• **WORK ORDER**:
Return the entries that follow exactly, with no images.

• **DATA SHOWN**:
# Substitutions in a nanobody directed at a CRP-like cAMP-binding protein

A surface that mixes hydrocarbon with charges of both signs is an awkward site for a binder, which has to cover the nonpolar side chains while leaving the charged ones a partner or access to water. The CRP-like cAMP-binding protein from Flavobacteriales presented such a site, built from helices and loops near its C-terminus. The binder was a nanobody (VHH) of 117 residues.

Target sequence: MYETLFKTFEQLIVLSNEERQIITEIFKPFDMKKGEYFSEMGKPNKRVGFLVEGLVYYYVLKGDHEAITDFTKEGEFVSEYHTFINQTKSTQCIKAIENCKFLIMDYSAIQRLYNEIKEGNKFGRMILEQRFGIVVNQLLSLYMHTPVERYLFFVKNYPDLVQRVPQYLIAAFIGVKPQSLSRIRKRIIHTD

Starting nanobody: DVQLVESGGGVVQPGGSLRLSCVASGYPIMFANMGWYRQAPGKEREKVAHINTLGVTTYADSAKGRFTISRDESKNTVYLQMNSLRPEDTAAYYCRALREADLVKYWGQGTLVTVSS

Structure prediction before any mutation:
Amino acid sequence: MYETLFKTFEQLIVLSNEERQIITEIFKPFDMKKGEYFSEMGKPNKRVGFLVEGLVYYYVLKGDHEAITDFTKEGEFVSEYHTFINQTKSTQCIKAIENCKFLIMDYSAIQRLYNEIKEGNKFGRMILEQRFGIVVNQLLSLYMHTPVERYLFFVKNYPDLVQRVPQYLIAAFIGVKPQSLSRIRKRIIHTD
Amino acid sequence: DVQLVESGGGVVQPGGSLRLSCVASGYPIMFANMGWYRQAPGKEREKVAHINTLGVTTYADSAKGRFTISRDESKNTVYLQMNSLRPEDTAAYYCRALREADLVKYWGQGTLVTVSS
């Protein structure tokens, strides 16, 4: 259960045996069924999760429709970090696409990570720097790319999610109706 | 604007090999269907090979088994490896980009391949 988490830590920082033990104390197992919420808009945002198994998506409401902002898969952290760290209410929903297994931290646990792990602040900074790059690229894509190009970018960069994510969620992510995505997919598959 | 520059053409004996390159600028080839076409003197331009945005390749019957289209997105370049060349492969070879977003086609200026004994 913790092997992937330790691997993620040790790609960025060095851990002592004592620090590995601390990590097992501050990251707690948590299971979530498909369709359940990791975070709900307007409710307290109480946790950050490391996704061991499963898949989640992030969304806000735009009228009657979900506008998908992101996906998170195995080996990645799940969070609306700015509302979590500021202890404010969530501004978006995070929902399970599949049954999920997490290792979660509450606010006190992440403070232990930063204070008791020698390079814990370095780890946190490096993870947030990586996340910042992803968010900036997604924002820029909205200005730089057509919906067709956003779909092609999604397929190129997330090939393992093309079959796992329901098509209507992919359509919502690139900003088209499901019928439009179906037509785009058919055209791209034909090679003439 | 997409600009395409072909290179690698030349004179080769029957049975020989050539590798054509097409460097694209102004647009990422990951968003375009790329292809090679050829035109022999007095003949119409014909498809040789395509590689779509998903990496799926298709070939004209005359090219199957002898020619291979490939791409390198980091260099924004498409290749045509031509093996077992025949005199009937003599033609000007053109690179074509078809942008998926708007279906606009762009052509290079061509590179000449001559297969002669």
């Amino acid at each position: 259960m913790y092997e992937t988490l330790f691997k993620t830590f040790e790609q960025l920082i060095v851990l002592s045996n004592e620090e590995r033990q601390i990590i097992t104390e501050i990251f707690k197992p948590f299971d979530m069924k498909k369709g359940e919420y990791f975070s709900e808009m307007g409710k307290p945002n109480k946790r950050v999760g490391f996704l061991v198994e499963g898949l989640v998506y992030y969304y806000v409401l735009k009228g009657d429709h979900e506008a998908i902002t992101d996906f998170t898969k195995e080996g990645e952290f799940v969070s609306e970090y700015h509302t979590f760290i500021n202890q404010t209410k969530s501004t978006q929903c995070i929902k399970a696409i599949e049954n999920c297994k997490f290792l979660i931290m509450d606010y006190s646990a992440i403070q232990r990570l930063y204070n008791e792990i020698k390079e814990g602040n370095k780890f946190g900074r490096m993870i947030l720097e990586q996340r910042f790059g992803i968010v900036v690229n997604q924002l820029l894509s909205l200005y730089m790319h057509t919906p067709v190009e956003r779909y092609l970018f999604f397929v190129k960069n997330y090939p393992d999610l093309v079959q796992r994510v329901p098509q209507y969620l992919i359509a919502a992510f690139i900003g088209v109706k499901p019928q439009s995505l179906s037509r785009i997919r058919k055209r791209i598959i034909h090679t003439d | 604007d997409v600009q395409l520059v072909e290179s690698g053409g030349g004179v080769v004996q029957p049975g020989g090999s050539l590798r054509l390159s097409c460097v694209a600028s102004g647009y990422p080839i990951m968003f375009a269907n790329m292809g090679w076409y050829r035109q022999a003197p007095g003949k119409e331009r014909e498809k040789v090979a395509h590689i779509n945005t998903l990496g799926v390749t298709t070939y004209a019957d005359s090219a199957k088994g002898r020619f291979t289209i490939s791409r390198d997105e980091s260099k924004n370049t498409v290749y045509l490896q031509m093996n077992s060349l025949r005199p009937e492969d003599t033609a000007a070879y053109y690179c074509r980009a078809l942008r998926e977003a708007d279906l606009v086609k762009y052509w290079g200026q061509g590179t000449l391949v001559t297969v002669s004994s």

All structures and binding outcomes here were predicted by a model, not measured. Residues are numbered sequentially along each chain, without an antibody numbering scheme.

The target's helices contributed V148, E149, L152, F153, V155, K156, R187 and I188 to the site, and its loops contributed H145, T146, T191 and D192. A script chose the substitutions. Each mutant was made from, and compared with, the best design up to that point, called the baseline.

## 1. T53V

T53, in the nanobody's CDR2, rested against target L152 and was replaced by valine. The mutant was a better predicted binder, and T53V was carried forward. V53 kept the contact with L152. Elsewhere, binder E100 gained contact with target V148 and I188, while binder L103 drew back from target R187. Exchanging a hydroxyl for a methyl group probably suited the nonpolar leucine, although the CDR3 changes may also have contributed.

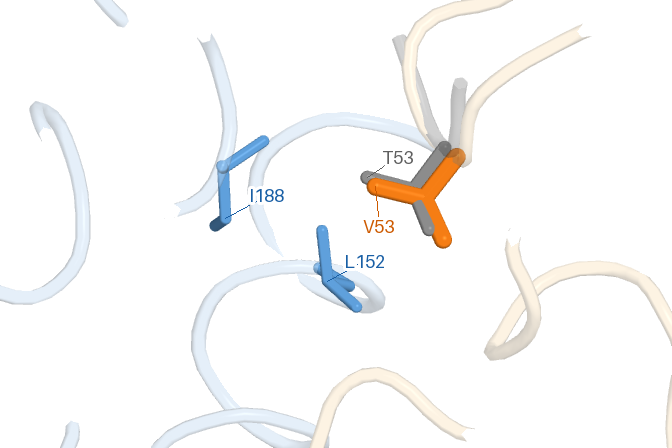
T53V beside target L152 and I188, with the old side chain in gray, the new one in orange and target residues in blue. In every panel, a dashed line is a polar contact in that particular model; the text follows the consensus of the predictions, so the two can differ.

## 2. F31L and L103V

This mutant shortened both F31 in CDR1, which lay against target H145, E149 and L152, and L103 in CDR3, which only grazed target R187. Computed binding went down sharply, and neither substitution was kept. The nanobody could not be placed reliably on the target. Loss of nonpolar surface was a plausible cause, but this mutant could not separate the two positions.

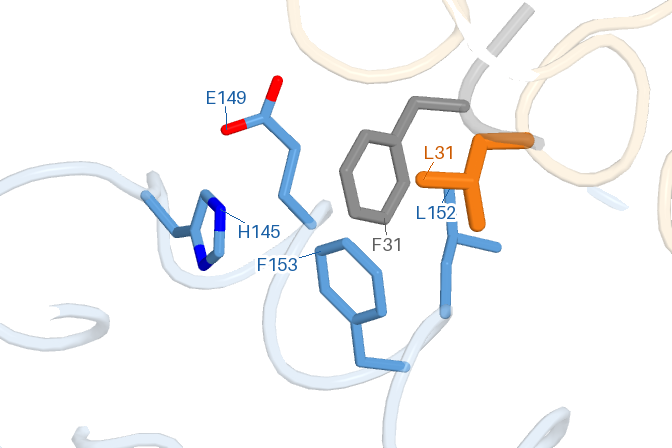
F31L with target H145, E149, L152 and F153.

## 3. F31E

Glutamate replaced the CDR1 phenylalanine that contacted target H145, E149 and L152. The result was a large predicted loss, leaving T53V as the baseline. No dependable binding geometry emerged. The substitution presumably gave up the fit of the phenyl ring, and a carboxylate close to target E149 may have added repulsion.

• **RESULT BELOW**:
# Substitutions in a nanobody directed at a CRP-like cAMP-binding protein

A surface that mixes hydrocarbon with charges of both signs is an awkward site for a binder, which has to cover the nonpolar side chains while leaving the charged ones a partner or access to water. The CRP-like cAMP-binding protein from Flavobacteriales presented such a site, built from helices and loops near its C-terminus. The binder was a nanobody (VHH) of 117 residues.

Target sequence: MYETLFKTFEQLIVLSNEERQIITEIFKPFDMKKGEYFSEMGKPNKRVGFLVEGLVYYYVLKGDHEAITDFTKEGEFVSEYHTFINQTKSTQCIKAIENCKFLIMDYSAIQRLYNEIKEGNKFGRMILEQRFGIVVNQLLSLYMHTPVERYLFFVKNYPDLVQRVPQYLIAAFIGVKPQSLSRIRKRIIHTD

Starting nanobody: DVQLVESGGGVVQPGGSLRLSCVASGYPIMFANMGWYRQAPGKEREKVAHINTLGVTTYADSAKGRFTISRDESKNTVYLQMNSLRPEDTAAYYCRALREADLVKYWGQGTLVTVSS

Structure prediction before any mutation:
Amino acid sequence: MYETLFKTFEQLIVLSNEERQIITEIFKPFDMKKGEYFSEMGKPNKRVGFLVEGLVYYYVLKGDHEAITDFTKEGEFVSEYHTFINQTKSTQCIKAIENCKFLIMDYSAIQRLYNEIKEGNKFGRMILEQRFGIVVNQLLSLYMHTPVERYLFFVKNYPDLVQRVPQYLIAAFIGVKPQSLSRIRKRIIHTD
Amino acid sequence: DVQLVESGGGVVQPGGSLRLSCVASGYPIMFANMGWYRQAPGKEREKVAHINTLGVTTYADSAKGRFTISRDESKNTVYLQMNSLRPEDTAAYYCRALREADLVKYWGQGTLVTVSS
């Protein structure tokens, strides 16, 4: 259960045996069924999760429709970090696409990570720097790319999610109706 | 604007090999269907090979088994490896980009391949 988490830590920082033990104390197992919420808009945002198994998506409401902002898969952290760290209410929903297994931290646990792990602040900074790059690229894509190009970018960069994510969620992510995505997919598959 | 520059053409004996390159600028080839076409003197331009945005390749019957289209997105370049060349492969070879977003086609200026004994 913790092997992937330790691997993620040790790609960025060095851990002592004592620090590995601390990590097992501050990251707690948590299971979530498909369709359940990791975070709900307007409710307290109480946790950050490391996704061991499963898949989640992030969304806000735009009228009657979900506008998908992101996906998170195995080996990645799940969070609306700015509302979590500021202890404010969530501004978006995070929902399970599949049954999920997490290792979660509450606010006190992440403070232990930063204070008791020698390079814990370095780890946190490096993870947030990586996340910042992803968010900036997604924002820029909205200005730089057509919906067709956003779909092609999604397929190129997330090939393992093309079959796992329901098509209507992919359509919502690139900003088209499901019928439009179906037509785009058919055209791209034909090679003439 | 997409600009395409072909290179690698030349004179080769029957049975020989050539590798054509097409460097694209102004647009990422990951968003375009790329292809090679050829035109022999007095003949119409014909498809040789395509590689779509998903990496799926298709070939004209005359090219199957002898020619291979490939791409390198980091260099924004498409290749045509031509093996077992025949005199009937003599033609000007053109690179074509078809942008998926708007279906606009762009052509290079061509590179000449001559297969002669």
């Amino acid at each position: 259960m913790y092997e992937t988490l330790f691997k993620t830590f040790e790609q960025l920082i060095v851990l002592s045996n004592e620090e590995r033990q601390i990590i097992t104390e501050i990251f707690k197992p948590f299971d979530m069924k498909k369709g359940e919420y990791f975070s709900e808009m307007g409710k307290p945002n109480k946790r950050v999760g490391f996704l061991v198994e499963g898949l989640v998506y992030y969304y806000v409401l735009k009228g009657d429709h979900e506008a998908i902002t992101d996906f998170t898969k195995e080996g990645e952290f799940v969070s609306e970090y700015h509302t979590f760290i500021n202890q404010t209410k969530s501004t978006q929903c995070i929902k399970a696409i599949e049954n999920c297994k997490f290792l979660i931290m509450d606010y006190s646990a992440i403070q232990r990570l930063y204070n008791e792990i020698k390079e814990g602040n370095k780890f946190g900074r490096m993870i947030l720097e990586q996340r910042f790059g992803i968010v900036v690229n997604q924002l820029l894509s909205l200005y730089m790319h057509t919906p067709v190009e956003r779909y092609l970018f999604f397929v190129k960069n997330y090939p393992d999610l093309v079959q796992r994510v329901p098509q209507y969620l992919i359509a919502a992510f690139i900003g088209v109706k499901p019928q439009s995505l179906s037509r785009i997919r058919k055209r791209i598959i034909h090679t003439d | 604007d997409v600009q395409l520059v072909e290179s690698g053409g030349g004179v080769v004996q029957p049975g020989g090999s050539l590798r054509l390159s097409c460097v694209a600028s102004g647009y990422p080839i990951m968003f375009a269907n790329m292809g090679w076409y050829r035109q022999a003197p007095g003949k119409e331009r014909e498809k040789v090979a395509h590689i779509n945005t998903l990496g799926v390749t298709t070939y004209a019957d005359s090219a199957k088994g002898r020619f291979t289209i490939s791409r390198d997105e980091s260099k924004n370049t498409v290749y045509l490896q031509m093996n077992s060349l025949r005199p009937e492969d003599t033609a000007a070879y053109y690179c074509r980009a078809l942008r998926e977003a708007d279906l606009v086609k762009y052509w290079g200026q061509g590179t000449l391949v001559t297969v002669s004994s």

All structures and binding outcomes here were predicted by a model, not measured. Residues are numbered sequentially along each chain, without an antibody numbering scheme.

The target's helices contributed V148, E149, L152, F153, V155, K156, R187 and I188 to the site, and its loops contributed H145, T146, T191 and D192. A script chose the substitutions. Each mutant was made from, and compared with, the best design up to that point, called the baseline.

## 1. T53V

T53, in the nanobody's CDR2, rested against target L152 and was replaced by valine. The mutant was a better predicted binder, and T53V was carried forward. V53 kept the contact with L152. Elsewhere, binder E100 gained contact with target V148 and I188, while binder L103 drew back from target R187. Exchanging a hydroxyl for a methyl group probably suited the nonpolar leucine, although the CDR3 changes may also have contributed.

T53V beside target L152 and I188, with the old side chain in gray, the new one in orange and target residues in blue. In every panel, a dashed line is a polar contact in that particular model; the text follows the consensus of the predictions, so the two can differ.

## 2. F31L and L103V

This mutant shortened both F31 in CDR1, which lay against target H145, E149 and L152, and L103 in CDR3, which only grazed target R187. Computed binding went down sharply, and neither substitution was kept. The nanobody could not be placed reliably on the target. Loss of nonpolar surface was a plausible cause, but this mutant could not separate the two positions.

F31L with target H145, E149, L152 and F153.

## 3. F31E

Glutamate replaced the CDR1 phenylalanine that contacted target H145, E149 and L152. The result was a large predicted loss, leaving T53V as the baseline. No dependable binding geometry emerged. The substitution presumably gave up the fit of the phenyl ring, and a carboxylate close to target E149 may have added repulsion.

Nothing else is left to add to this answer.